- **What you will do**
The records that follow are to be given again exactly. Do not carry over any image.

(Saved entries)
◆ ◆ ◆ ◆ ◆
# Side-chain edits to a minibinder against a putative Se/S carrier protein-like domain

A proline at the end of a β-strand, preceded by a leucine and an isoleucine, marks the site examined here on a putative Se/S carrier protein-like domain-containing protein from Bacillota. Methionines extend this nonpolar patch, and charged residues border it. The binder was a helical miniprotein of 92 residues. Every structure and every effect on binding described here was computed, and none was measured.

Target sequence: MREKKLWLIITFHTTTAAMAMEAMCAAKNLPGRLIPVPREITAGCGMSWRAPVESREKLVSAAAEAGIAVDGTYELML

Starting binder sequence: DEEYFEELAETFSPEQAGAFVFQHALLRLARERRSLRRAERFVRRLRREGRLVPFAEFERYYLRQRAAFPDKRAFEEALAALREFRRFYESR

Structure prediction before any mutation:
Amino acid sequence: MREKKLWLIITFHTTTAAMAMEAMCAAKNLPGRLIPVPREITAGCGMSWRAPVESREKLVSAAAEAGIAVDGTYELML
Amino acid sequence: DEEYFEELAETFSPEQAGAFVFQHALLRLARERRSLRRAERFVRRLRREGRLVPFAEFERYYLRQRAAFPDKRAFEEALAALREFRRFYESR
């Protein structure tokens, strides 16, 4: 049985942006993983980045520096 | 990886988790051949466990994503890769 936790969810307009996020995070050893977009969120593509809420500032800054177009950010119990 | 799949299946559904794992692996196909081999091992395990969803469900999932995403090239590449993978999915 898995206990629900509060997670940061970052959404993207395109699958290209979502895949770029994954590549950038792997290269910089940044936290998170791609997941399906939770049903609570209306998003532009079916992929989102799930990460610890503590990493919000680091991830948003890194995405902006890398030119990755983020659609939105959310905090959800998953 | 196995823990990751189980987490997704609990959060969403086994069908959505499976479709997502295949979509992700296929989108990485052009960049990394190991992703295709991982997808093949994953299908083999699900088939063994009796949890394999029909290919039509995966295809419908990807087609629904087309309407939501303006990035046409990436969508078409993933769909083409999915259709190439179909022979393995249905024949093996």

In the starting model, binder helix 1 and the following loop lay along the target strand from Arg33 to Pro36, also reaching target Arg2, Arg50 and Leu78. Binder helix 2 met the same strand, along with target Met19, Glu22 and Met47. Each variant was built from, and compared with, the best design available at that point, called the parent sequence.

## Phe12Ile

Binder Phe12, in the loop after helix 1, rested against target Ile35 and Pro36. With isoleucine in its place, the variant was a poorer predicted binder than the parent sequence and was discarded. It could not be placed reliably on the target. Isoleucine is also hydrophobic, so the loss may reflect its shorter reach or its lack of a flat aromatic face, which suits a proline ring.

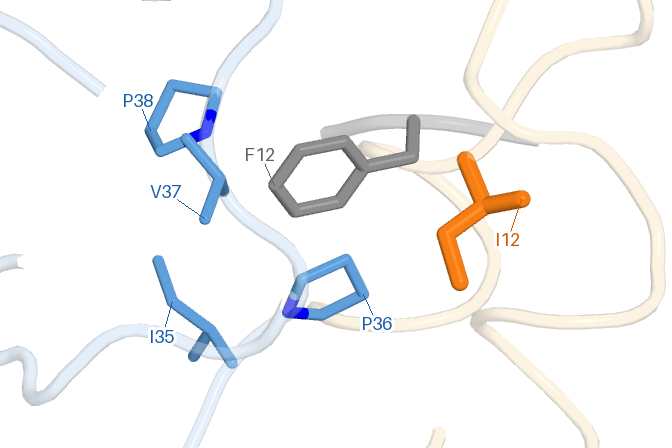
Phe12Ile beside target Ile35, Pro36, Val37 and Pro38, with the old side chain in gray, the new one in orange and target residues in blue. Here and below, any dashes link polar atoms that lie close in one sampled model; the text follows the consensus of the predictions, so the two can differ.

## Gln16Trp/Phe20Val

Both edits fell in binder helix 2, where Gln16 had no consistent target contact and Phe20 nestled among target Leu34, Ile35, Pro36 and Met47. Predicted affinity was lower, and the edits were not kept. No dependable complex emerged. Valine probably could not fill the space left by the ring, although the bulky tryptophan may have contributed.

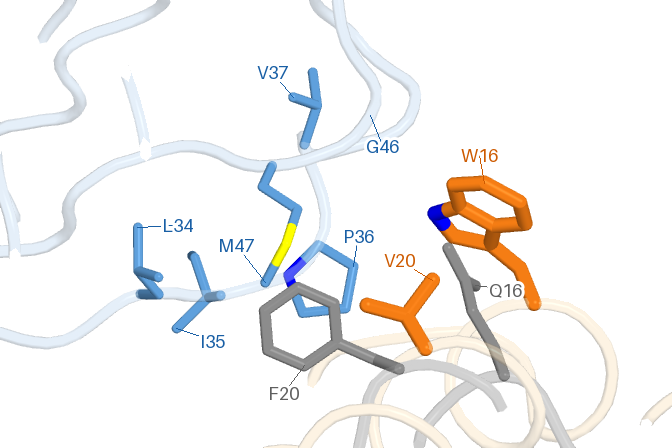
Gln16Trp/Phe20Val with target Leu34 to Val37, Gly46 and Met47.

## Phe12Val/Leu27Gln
◆ ◆ ◆ ◆ ◆
- **Your solution**
# Side-chain edits to a minibinder against a putative Se/S carrier protein-like domain

A proline at the end of a β-strand, preceded by a leucine and an isoleucine, marks the site examined here on a putative Se/S carrier protein-like domain-containing protein from Bacillota. Methionines extend this nonpolar patch, and charged residues border it. The binder was a helical miniprotein of 92 residues. Every structure and every effect on binding described here was computed, and none was measured.

Target sequence: MREKKLWLIITFHTTTAAMAMEAMCAAKNLPGRLIPVPREITAGCGMSWRAPVESREKLVSAAAEAGIAVDGTYELML

Starting binder sequence: DEEYFEELAETFSPEQAGAFVFQHALLRLARERRSLRRAERFVRRLRREGRLVPFAEFERYYLRQRAAFPDKRAFEEALAALREFRRFYESR

Structure prediction before any mutation:
Amino acid sequence: MREKKLWLIITFHTTTAAMAMEAMCAAKNLPGRLIPVPREITAGCGMSWRAPVESREKLVSAAAEAGIAVDGTYELML
Amino acid sequence: DEEYFEELAETFSPEQAGAFVFQHALLRLARERRSLRRAERFVRRLRREGRLVPFAEFERYYLRQRAAFPDKRAFEEALAALREFRRFYESR
């Protein structure tokens, strides 16, 4: 049985942006993983980045520096 | 990886988790051949466990994503890769 936790969810307009996020995070050893977009969120593509809420500032800054177009950010119990 | 799949299946559904794992692996196909081999091992395990969803469900999932995403090239590449993978999915 898995206990629900509060997670940061970052959404993207395109699958290209979502895949770029994954590549950038792997290269910089940044936290998170791609997941399906939770049903609570209306998003532009079916992929989102799930990460610890503590990493919000680091991830948003890194995405902006890398030119990755983020659609939105959310905090959800998953 | 196995823990990751189980987490997704609990959060969403086994069908959505499976479709997502295949979509992700296929989108990485052009960049990394190991992703295709991982997808093949994953299908083999699900088939063994009796949890394999029909290919039509995966295809419908990807087609629904087309309407939501303006990035046409990436969508078409993933769909083409999915259709190439179909022979393995249905024949093996």

In the starting model, binder helix 1 and the following loop lay along the target strand from Arg33 to Pro36, also reaching target Arg2, Arg50 and Leu78. Binder helix 2 met the same strand, along with target Met19, Glu22 and Met47. Each variant was built from, and compared with, the best design available at that point, called the parent sequence.

## Phe12Ile

Binder Phe12, in the loop after helix 1, rested against target Ile35 and Pro36. With isoleucine in its place, the variant was a poorer predicted binder than the parent sequence and was discarded. It could not be placed reliably on the target. Isoleucine is also hydrophobic, so the loss may reflect its shorter reach or its lack of a flat aromatic face, which suits a proline ring.

Phe12Ile beside target Ile35, Pro36, Val37 and Pro38, with the old side chain in gray, the new one in orange and target residues in blue. Here and below, any dashes link polar atoms that lie close in one sampled model; the text follows the consensus of the predictions, so the two can differ.

## Gln16Trp/Phe20Val

Both edits fell in binder helix 2, where Gln16 had no consistent target contact and Phe20 nestled among target Leu34, Ile35, Pro36 and Met47. Predicted affinity was lower, and the edits were not kept. No dependable complex emerged. Valine probably could not fill the space left by the ring, although the bulky tryptophan may have contributed.

Gln16Trp/Phe20Val with target Leu34 to Val37, Gly46 and Met47.

## Phe12Val/Leu27Gln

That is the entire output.